Despite the fact that there’s other survivors present for at least part of the story, there’s something about the presentation of this audio that makes the silent victims of the unfolding tragedy seem unreal, inconsequential, like a blank stage in a minimalist Shakespeare production where we’re simply suppose to assume armies, crowds, a population. Big Finish usually does a good job of suggesting cities, armies, crews of ships, crowds, etc. This time, even the muttering voices seemed so artificial that I was aware that the small cast was a small cast of characters. Nobody else seems to matter, or indeed to exist.
I suppose for this story that makes a certain amount of sense.
Even by Big Finish standards, it’s a harrowing tale. Charley is dire straits, C’rizz is talking to the dead or dying, and the Doctor has arrived too late to do any good for the locals. All he can do is try to keep his friends alive…for what? Can they escape the day after armageddon?
There were some interesting director/actor choices to underplay emotion rather than milk the angst. Charley is level-headed, calm and even indulges in playful banter— denial?— when she’s as helpless as she’s ever been. She’s faced the prospect of her death with stoicism before, but a bit more defiant pride; now she almost seems to be dismissing the gravity of her own situation, just as some of the locals are doing. Her blithe manner subverts the usual damsel-in-distress trope but loses some of the emotional potential of her scenes. Similarly, the Doctor demonstrates some of his Scherzo fatalism, refusing to harp on what he can’t avert. He’s sorry when things go wrong for his friends, but Paul McGann doesn’t rouse himself to the heights of indignation, wrath, anguish or love that several scenes would seem to demand. That gives Conrad Westmaas something to do. Instead of the Doctor, C’rizz is the passionate, angry young man and compassionate comrade. Some of his scenes with Charley are their most touching and dynamic to date.
The story is so bleak that I’m almost glad it wasn’t any worse than it was, but I am not quite sure about the choice to have Paul and India pull some of their emotional punches.
Also, the conclusion of the story is… controversial. It fits the nightmarish, almost allegorical quality to the rest of the story, but it violates plausibility in ways I’d consider a narrative cheat in an episode set in the “real” universe. I sill keep expecting the Kro’Ka to reveal they’ve been in a massive virtual reality experiment the whole time.
Due to my reservations, I’m calling it a 7, but another might rate it higher.

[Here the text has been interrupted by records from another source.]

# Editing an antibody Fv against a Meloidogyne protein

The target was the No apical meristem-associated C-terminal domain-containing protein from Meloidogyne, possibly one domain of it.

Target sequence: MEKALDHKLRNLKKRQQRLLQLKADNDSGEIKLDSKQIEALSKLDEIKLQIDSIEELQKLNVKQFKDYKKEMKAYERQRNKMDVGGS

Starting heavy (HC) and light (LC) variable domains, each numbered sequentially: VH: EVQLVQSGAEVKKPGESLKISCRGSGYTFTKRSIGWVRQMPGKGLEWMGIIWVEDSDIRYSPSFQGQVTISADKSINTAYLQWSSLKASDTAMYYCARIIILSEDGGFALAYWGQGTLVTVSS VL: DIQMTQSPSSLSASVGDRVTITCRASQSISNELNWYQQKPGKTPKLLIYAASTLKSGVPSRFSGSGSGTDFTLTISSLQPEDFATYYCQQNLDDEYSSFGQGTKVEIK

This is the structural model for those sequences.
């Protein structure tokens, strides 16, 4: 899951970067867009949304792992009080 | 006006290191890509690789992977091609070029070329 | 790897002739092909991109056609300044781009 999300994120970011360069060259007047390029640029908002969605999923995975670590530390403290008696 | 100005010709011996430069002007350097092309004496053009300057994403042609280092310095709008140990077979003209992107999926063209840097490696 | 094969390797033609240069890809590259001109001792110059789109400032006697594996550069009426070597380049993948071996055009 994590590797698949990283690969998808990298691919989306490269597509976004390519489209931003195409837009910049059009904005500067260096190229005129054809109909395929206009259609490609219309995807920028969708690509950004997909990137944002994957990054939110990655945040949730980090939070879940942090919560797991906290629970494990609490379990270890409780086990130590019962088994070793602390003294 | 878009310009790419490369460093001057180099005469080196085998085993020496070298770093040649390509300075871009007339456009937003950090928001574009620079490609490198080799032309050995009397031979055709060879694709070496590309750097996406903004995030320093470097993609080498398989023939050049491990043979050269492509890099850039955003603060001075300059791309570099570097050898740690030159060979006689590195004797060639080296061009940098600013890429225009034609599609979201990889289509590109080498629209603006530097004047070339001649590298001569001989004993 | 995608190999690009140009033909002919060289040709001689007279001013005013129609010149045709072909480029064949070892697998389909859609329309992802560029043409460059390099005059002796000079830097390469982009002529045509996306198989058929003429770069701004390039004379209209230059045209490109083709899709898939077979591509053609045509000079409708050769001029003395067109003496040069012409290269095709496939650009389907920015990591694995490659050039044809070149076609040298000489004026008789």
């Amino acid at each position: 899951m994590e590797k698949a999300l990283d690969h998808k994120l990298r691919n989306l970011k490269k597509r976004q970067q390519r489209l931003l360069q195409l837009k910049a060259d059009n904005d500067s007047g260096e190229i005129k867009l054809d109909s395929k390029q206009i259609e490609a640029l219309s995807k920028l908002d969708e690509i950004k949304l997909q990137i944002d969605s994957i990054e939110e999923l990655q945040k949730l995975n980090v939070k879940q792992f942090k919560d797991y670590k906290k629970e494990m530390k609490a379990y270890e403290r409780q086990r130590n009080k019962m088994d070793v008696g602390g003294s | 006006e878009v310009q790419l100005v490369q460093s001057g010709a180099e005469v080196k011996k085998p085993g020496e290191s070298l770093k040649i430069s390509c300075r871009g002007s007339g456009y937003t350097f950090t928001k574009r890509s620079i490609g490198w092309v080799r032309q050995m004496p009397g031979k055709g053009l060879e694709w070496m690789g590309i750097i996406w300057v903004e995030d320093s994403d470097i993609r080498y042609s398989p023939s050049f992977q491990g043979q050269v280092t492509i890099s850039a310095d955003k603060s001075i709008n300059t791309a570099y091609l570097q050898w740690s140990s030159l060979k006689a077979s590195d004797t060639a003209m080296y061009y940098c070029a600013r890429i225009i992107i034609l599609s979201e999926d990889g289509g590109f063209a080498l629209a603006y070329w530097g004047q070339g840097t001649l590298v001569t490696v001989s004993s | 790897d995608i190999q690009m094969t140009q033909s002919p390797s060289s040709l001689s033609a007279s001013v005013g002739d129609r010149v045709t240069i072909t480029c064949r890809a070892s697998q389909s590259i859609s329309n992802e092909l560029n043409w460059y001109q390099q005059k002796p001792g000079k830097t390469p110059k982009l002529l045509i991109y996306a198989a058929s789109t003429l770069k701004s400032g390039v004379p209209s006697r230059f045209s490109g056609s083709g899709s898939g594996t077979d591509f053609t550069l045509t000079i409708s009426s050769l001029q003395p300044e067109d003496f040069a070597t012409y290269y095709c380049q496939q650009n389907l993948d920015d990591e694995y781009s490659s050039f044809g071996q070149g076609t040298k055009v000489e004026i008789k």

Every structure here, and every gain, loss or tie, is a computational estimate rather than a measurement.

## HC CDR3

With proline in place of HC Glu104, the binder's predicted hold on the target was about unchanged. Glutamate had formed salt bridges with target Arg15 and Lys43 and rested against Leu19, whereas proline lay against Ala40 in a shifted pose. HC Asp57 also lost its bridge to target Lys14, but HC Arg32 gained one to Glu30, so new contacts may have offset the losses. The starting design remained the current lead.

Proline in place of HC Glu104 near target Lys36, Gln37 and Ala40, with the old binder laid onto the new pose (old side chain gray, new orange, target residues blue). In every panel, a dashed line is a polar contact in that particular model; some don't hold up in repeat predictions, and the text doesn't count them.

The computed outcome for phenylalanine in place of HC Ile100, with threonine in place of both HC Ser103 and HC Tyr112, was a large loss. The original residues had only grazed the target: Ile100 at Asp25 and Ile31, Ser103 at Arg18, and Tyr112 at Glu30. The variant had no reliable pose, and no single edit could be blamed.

Also? Big Finish tells a lot of dark stories, and this is definitely one of the darker ones, in the same family with Excelis Decays and, later on (and arguably a better audio), Protect and Survive.
A few more thoughts.
I don’t understand the point of Landscar awakening Excelsior’s powers over the elements. She never uses those powers. Her newfound abilities are never relevant to the story at any time. When she needs to make something happen, she borrows somebody’s gun. Once she turns out not to be the “last,” I really expected the Doctor to inherit those powers and use them somehow.
The dynamic between Charley and the Doctor still hasn’t recovered from its pre-Scherzo affection. Maybe it never will, but it was so groundbreaking to have the Doctor and companion romantically entangled with one another in canon that it’s a loss. At this point Charley almost seems closer to C’rizz.
Of course, the biggest problem with this audio is the Star Trek reset button at the end. It was foreshadowed, but it’s still a huge ask to posit that when every living thing on a planet is destroyed, the timeline resets and tries a different tack. Although once again, I feel like the Doctor and friends are rats in a maze, undergoing a series of virtual reality scenarios. This one was very much a Kobayashi Maru.
It’s a minor quibble, but how does the Doctor remember the “everyone dies” timeline once the timeline resets? Scherzo emphasised that in this universe, he’s lost his time sense. Which brings me back to the same question I’ve had for most of these Divergent Universe stories: the Doctor keeps trying to find the TARDIS, even though he and Charley chose to leave the TARDIS rather than be destroyed with it.